On top of his endeavors, Diramore attempted to preserve and promote Traditional Music of Myanmar. In 2013, he began a project named Beauty of Tradition in which a hundred of Myanmar Traditional songs were researched, organized and rerecorded. Then he cooperated with the Japanese Music Production Company, Airplane Label, and released three Myanmar traditional music albums in Japan during 2014 and 2015, under the name Beauty of Tradition. However, it was assumed that collecting only a hundred songs would not be enough in preserving Myanmar Traditional Music. Therefore, the project was broadened into a collection of 1,000 Myanmar Traditional songs and renamed as Gita Yadana. The aim of this project is to build a massive interactive archive where a thousand of old and rare Myanmar Traditional songs with high-resolution audio can be easily observed. Each song in the project was researched, organized, and rerecorded with the help of veteran traditional musicians around the country and of the Japanese audio engineer, Hiroshi Iguchi. The project was made up of seven categories, namely: Maha Gita (Classical Music), Kar La Paw (Traditional Contemporary Music), Thabin Gita (Dramatic Music), Myanmar Hsaing (Traditional Ensemble), Kyay Let Gita (Folk Music), Nat Chin (Spiritual Music), and Let Swam Pya (Instrumental Solos). The project was planned to release into nine volumes. In 2018, Gita Yadana was launched, and the very first volume of the project was released on both international and local streaming sites like Spotify, MMN and JOOX. By the end of 2020, Gita Yadana project has been completely released.
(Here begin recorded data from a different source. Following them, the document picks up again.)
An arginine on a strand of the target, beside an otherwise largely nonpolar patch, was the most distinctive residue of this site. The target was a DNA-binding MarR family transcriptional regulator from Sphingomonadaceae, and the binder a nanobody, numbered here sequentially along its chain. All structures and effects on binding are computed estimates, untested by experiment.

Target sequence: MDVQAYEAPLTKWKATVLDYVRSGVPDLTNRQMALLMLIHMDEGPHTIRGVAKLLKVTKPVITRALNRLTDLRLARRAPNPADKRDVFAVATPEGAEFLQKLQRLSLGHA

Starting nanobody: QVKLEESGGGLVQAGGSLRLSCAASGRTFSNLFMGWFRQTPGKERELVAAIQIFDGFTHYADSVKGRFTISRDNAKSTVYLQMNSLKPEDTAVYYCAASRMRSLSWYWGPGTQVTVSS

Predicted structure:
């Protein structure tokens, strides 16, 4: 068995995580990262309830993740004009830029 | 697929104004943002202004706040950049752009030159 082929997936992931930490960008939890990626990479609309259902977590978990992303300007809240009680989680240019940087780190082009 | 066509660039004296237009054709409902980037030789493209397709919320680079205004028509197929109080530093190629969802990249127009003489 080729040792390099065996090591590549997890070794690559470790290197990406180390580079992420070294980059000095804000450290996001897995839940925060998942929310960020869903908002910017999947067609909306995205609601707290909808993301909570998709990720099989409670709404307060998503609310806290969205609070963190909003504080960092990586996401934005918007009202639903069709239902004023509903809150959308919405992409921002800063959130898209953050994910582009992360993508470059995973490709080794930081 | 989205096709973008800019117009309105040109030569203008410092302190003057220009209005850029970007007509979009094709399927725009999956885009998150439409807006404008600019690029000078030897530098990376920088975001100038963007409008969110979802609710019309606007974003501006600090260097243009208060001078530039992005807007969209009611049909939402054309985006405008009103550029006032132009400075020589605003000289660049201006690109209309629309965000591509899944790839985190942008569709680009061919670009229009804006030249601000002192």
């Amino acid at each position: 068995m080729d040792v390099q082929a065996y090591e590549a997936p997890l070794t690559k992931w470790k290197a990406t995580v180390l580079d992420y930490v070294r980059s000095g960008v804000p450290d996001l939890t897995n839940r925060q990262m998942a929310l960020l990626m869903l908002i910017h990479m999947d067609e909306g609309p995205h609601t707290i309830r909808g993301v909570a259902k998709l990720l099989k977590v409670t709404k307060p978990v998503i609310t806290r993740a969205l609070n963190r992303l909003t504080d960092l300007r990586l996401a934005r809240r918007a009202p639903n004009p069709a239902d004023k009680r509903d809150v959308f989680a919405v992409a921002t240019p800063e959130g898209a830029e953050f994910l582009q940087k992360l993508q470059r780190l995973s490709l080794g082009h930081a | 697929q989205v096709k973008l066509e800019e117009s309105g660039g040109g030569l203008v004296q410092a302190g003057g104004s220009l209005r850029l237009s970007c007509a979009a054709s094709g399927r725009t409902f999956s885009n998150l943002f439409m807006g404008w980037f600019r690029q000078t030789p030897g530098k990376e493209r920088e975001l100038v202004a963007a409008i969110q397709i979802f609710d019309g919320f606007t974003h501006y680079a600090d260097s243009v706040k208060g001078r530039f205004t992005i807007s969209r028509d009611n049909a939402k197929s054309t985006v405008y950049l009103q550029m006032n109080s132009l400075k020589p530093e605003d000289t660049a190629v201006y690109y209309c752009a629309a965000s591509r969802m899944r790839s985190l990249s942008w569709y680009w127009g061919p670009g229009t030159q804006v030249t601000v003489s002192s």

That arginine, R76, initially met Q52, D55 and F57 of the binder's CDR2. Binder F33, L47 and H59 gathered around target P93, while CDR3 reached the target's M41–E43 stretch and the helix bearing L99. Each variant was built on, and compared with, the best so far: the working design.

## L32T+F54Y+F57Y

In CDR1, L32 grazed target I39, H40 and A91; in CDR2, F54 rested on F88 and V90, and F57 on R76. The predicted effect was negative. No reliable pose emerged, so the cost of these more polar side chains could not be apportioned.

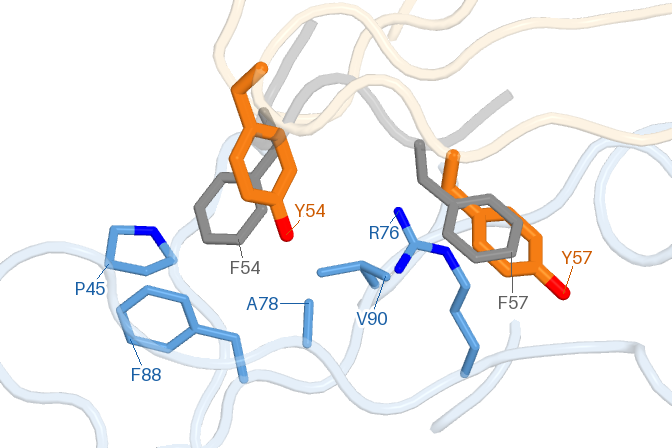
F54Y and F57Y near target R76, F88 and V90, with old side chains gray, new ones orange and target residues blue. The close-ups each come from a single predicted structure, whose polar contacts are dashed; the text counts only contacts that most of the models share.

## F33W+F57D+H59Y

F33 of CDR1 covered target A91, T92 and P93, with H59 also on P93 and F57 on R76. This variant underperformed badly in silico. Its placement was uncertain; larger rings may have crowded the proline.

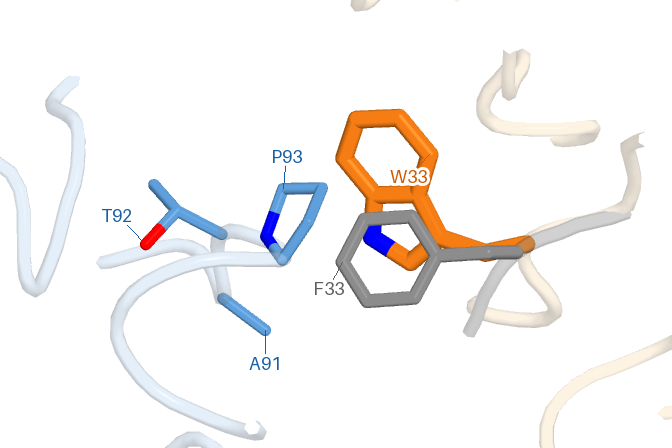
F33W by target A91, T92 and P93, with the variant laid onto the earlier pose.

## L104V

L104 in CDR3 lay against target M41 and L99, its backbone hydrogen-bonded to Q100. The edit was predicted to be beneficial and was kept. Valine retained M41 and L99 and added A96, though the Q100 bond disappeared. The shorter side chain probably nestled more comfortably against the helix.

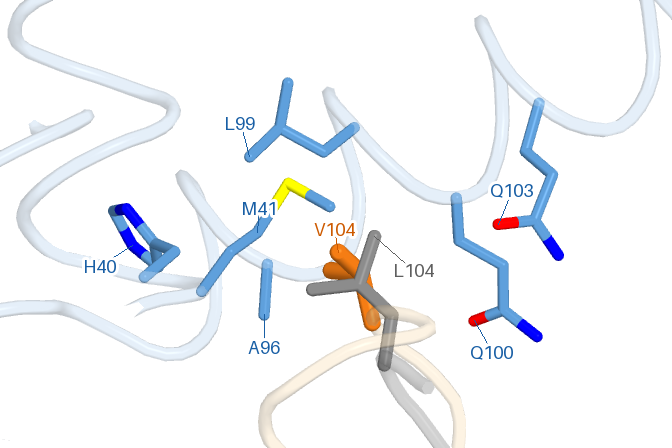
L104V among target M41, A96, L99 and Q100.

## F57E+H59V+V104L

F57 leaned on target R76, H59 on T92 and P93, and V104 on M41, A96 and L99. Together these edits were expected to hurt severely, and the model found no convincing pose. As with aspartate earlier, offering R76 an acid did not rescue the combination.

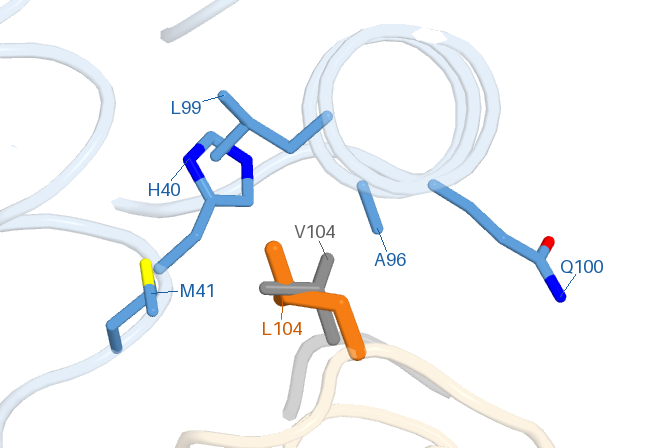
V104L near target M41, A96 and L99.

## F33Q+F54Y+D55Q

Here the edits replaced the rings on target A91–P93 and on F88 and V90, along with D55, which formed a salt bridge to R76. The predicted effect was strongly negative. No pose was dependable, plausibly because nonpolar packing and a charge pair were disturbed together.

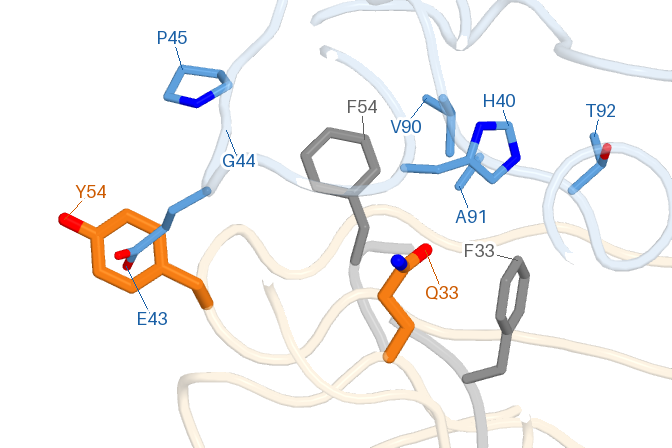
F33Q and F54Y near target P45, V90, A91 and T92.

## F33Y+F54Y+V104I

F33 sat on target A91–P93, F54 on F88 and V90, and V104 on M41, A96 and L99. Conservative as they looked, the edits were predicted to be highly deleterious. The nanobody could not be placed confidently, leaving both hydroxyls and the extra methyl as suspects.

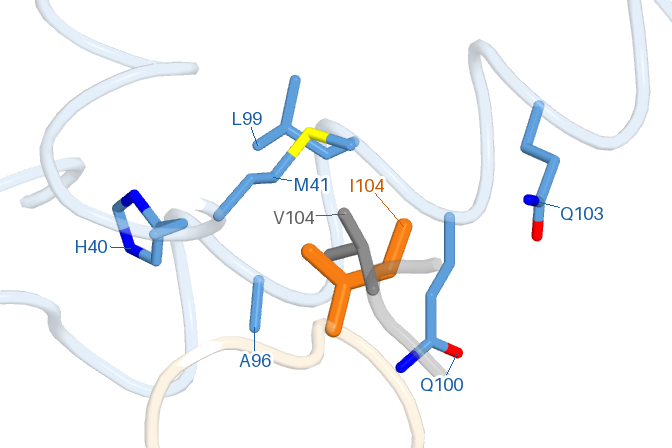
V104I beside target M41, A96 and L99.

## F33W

Being a teacher and a musician, Diramore never hesitates to share knowledge of music every chance he gets. He used to make contributions to numerous local workshops, seminars, and classes of government agencies as well as private schools like ILBC, Yangon Music School, MMDC, etc.

===Founder===

In 2022, he founded a music and art academy, Music City Myanmar, and the academy is being successful.

==Awards==

| Year | Award | Category | Nominated work | Result |
|---|---|---|---|---|
| 2009 | Myanmar Motion Picture Academy Awards | Best Music | Zawka Ka Nay The (Zawgyi is Dancing) | Won |
| 2016 | Myanmar Motion Picture Academy Awards | Best Music | Luu Yadanar Thike (Luu Treasure Trove) | Won |
| 2016 | Epic Animation, Comic and Game Festival, USA | Best Music Score | My Life I Don't Want | Won |
| 2019 | Myanmar Motion Picture Organization's Honorary Awards | Music | – | Won |
| 2024 | Myanmar Motion Picture Academy Awards | Best Music | Eain Mat Kar Yan | Won |

==Discography==
Diramore has released six solo albums.

| Year | Album/ EP | Number of Songs | Label |
|---|---|---|---|
| 2000 | Guitar Shi Lar (Do You Have a Guitar?) | 11 | Third Eye |
| 2008 | Kyanaw Nae Gita (Music and I) | 10 | Gita Kabyar Production |
| 2012 | Lamin Phan Pwel (Race of Catching the Moon) | 10 | Gita Kabyar Production |
| 2016 | Myit O Gyi (The Old River) | 10 | Gita Kabyar Production |
| 2020 | The Circle (Sett Wyne) A+B | 10 | Gita Kabyar Production |
| 2024 | Night | 10 | Gita Kabyar Production |

==Personal life==
Diramore married to Ma May Htoo Cho in 2008. They are now parents of three children.